[ASSIGNMENT]
Transcribe the records below in their entirety, and leave out each image.

[INPUT DATA]
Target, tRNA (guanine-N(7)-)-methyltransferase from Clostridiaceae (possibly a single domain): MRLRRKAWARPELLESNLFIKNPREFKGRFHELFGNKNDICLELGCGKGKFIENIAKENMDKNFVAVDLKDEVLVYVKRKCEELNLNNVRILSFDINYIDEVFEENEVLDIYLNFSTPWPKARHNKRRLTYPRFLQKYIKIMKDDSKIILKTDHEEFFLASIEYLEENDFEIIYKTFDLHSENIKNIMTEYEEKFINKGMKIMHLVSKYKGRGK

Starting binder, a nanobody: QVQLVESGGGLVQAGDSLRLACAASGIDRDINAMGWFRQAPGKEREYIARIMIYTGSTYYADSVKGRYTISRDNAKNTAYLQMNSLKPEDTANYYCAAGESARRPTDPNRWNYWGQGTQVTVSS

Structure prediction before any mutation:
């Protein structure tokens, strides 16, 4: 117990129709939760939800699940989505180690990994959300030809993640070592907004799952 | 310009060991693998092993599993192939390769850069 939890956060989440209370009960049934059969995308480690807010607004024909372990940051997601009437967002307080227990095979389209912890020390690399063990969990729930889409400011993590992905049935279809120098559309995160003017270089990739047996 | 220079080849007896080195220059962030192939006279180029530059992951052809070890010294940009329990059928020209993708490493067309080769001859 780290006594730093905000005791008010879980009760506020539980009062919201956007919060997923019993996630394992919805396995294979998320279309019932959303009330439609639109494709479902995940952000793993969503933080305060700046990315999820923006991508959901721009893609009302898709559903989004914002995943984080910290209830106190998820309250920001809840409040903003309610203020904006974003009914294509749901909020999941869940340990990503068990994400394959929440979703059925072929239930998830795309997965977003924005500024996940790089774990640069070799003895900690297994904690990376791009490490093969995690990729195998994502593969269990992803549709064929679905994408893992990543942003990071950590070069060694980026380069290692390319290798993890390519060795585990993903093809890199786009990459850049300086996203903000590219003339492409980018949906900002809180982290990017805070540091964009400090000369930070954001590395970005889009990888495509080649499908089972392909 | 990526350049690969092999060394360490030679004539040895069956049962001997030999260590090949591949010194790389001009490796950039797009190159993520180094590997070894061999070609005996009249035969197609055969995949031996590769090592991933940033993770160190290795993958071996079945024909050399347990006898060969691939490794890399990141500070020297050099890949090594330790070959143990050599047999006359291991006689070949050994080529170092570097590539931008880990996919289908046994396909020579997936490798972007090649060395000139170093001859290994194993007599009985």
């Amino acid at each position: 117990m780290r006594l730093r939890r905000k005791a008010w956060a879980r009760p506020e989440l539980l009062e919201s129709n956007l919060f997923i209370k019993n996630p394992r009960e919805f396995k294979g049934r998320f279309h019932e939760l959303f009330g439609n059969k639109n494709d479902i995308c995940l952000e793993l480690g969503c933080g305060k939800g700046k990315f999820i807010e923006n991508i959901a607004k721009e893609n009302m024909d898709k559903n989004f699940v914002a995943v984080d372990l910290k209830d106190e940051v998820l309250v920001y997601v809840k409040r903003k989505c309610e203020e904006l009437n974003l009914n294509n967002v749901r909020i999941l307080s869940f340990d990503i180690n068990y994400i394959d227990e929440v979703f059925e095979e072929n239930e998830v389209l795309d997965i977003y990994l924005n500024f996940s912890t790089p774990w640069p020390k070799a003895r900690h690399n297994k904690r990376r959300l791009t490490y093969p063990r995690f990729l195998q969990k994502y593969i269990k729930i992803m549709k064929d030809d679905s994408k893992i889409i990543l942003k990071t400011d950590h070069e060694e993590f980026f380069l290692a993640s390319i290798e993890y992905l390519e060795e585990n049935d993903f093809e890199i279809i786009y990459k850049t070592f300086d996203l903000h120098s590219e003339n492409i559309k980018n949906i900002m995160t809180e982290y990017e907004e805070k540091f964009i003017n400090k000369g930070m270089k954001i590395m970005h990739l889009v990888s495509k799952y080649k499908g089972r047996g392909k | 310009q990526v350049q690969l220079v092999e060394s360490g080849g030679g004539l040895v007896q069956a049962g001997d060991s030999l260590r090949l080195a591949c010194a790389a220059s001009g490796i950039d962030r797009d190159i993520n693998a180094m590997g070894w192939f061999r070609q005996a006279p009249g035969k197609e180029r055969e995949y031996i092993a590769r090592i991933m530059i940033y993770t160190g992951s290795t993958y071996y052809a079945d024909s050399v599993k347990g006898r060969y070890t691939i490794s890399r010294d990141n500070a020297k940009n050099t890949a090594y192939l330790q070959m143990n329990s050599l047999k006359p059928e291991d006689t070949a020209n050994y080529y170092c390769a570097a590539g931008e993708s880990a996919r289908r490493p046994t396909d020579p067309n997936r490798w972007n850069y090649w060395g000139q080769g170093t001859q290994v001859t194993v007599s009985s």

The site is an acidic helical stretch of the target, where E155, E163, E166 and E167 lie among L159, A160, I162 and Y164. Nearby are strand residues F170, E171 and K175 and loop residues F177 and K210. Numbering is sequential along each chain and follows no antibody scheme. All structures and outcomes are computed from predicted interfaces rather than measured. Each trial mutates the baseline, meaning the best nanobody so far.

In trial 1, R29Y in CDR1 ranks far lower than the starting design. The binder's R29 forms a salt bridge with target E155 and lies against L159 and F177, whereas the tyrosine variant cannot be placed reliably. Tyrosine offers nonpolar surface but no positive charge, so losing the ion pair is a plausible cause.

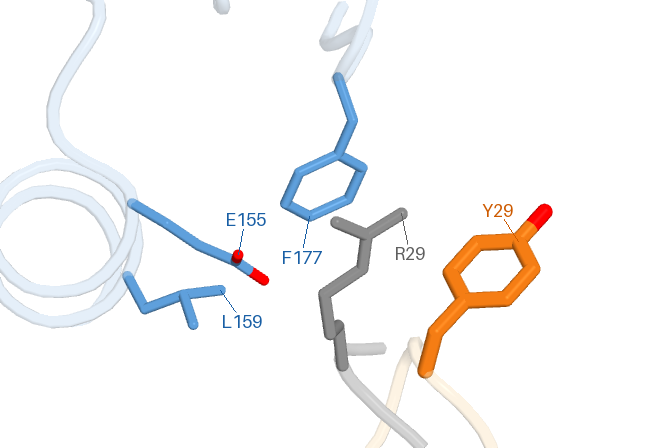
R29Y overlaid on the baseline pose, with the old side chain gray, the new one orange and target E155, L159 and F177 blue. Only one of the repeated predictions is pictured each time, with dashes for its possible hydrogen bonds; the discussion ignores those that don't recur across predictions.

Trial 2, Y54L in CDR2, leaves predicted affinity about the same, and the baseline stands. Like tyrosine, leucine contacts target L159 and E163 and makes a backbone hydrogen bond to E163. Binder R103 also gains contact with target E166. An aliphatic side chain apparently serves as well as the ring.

[SOLVED PROBLEM]
Target, tRNA (guanine-N(7)-)-methyltransferase from Clostridiaceae (possibly a single domain): MRLRRKAWARPELLESNLFIKNPREFKGRFHELFGNKNDICLELGCGKGKFIENIAKENMDKNFVAVDLKDEVLVYVKRKCEELNLNNVRILSFDINYIDEVFEENEVLDIYLNFSTPWPKARHNKRRLTYPRFLQKYIKIMKDDSKIILKTDHEEFFLASIEYLEENDFEIIYKTFDLHSENIKNIMTEYEEKFINKGMKIMHLVSKYKGRGK

Starting binder, a nanobody: QVQLVESGGGLVQAGDSLRLACAASGIDRDINAMGWFRQAPGKEREYIARIMIYTGSTYYADSVKGRYTISRDNAKNTAYLQMNSLKPEDTANYYCAAGESARRPTDPNRWNYWGQGTQVTVSS

Structure prediction before any mutation:
């Protein structure tokens, strides 16, 4: 117990129709939760939800699940989505180690990994959300030809993640070592907004799952 | 310009060991693998092993599993192939390769850069 939890956060989440209370009960049934059969995308480690807010607004024909372990940051997601009437967002307080227990095979389209912890020390690399063990969990729930889409400011993590992905049935279809120098559309995160003017270089990739047996 | 220079080849007896080195220059962030192939006279180029530059992951052809070890010294940009329990059928020209993708490493067309080769001859 780290006594730093905000005791008010879980009760506020539980009062919201956007919060997923019993996630394992919805396995294979998320279309019932959303009330439609639109494709479902995940952000793993969503933080305060700046990315999820923006991508959901721009893609009302898709559903989004914002995943984080910290209830106190998820309250920001809840409040903003309610203020904006974003009914294509749901909020999941869940340990990503068990994400394959929440979703059925072929239930998830795309997965977003924005500024996940790089774990640069070799003895900690297994904690990376791009490490093969995690990729195998994502593969269990992803549709064929679905994408893992990543942003990071950590070069060694980026380069290692390319290798993890390519060795585990993903093809890199786009990459850049300086996203903000590219003339492409980018949906900002809180982290990017805070540091964009400090000369930070954001590395970005889009990888495509080649499908089972392909 | 990526350049690969092999060394360490030679004539040895069956049962001997030999260590090949591949010194790389001009490796950039797009190159993520180094590997070894061999070609005996009249035969197609055969995949031996590769090592991933940033993770160190290795993958071996079945024909050399347990006898060969691939490794890399990141500070020297050099890949090594330790070959143990050599047999006359291991006689070949050994080529170092570097590539931008880990996919289908046994396909020579997936490798972007090649060395000139170093001859290994194993007599009985």
């Amino acid at each position: 117990m780290r006594l730093r939890r905000k005791a008010w956060a879980r009760p506020e989440l539980l009062e919201s129709n956007l919060f997923i209370k019993n996630p394992r009960e919805f396995k294979g049934r998320f279309h019932e939760l959303f009330g439609n059969k639109n494709d479902i995308c995940l952000e793993l480690g969503c933080g305060k939800g700046k990315f999820i807010e923006n991508i959901a607004k721009e893609n009302m024909d898709k559903n989004f699940v914002a995943v984080d372990l910290k209830d106190e940051v998820l309250v920001y997601v809840k409040r903003k989505c309610e203020e904006l009437n974003l009914n294509n967002v749901r909020i999941l307080s869940f340990d990503i180690n068990y994400i394959d227990e929440v979703f059925e095979e072929n239930e998830v389209l795309d997965i977003y990994l924005n500024f996940s912890t790089p774990w640069p020390k070799a003895r900690h690399n297994k904690r990376r959300l791009t490490y093969p063990r995690f990729l195998q969990k994502y593969i269990k729930i992803m549709k064929d030809d679905s994408k893992i889409i990543l942003k990071t400011d950590h070069e060694e993590f980026f380069l290692a993640s390319i290798e993890y992905l390519e060795e585990n049935d993903f093809e890199i279809i786009y990459k850049t070592f300086d996203l903000h120098s590219e003339n492409i559309k980018n949906i900002m995160t809180e982290y990017e907004e805070k540091f964009i003017n400090k000369g930070m270089k954001i590395m970005h990739l889009v990888s495509k799952y080649k499908g089972r047996g392909k | 310009q990526v350049q690969l220079v092999e060394s360490g080849g030679g004539l040895v007896q069956a049962g001997d060991s030999l260590r090949l080195a591949c010194a790389a220059s001009g490796i950039d962030r797009d190159i993520n693998a180094m590997g070894w192939f061999r070609q005996a006279p009249g035969k197609e180029r055969e995949y031996i092993a590769r090592i991933m530059i940033y993770t160190g992951s290795t993958y071996y052809a079945d024909s050399v599993k347990g006898r060969y070890t691939i490794s890399r010294d990141n500070a020297k940009n050099t890949a090594y192939l330790q070959m143990n329990s050599l047999k006359p059928e291991d006689t070949a020209n050994y080529y170092c390769a570097a590539g931008e993708s880990a996919r289908r490493p046994t396909d020579p067309n997936r490798w972007n850069y090649w060395g000139q080769g170093t001859q290994v001859t194993v007599s009985s």

The site is an acidic helical stretch of the target, where E155, E163, E166 and E167 lie among L159, A160, I162 and Y164. Nearby are strand residues F170, E171 and K175 and loop residues F177 and K210. Numbering is sequential along each chain and follows no antibody scheme. All structures and outcomes are computed from predicted interfaces rather than measured. Each trial mutates the baseline, meaning the best nanobody so far.

In trial 1, R29Y in CDR1 ranks far lower than the starting design. The binder's R29 forms a salt bridge with target E155 and lies against L159 and F177, whereas the tyrosine variant cannot be placed reliably. Tyrosine offers nonpolar surface but no positive charge, so losing the ion pair is a plausible cause.

R29Y overlaid on the baseline pose, with the old side chain gray, the new one orange and target E155, L159 and F177 blue. Only one of the repeated predictions is pictured each time, with dashes for its possible hydrogen bonds; the discussion ignores those that don't recur across predictions.

Trial 2, Y54L in CDR2, leaves predicted affinity about the same, and the baseline stands. Like tyrosine, leucine contacts target L159 and E163 and makes a backbone hydrogen bond to E163. Binder R103 also gains contact with target E166. An aliphatic side chain apparently serves as well as the ring.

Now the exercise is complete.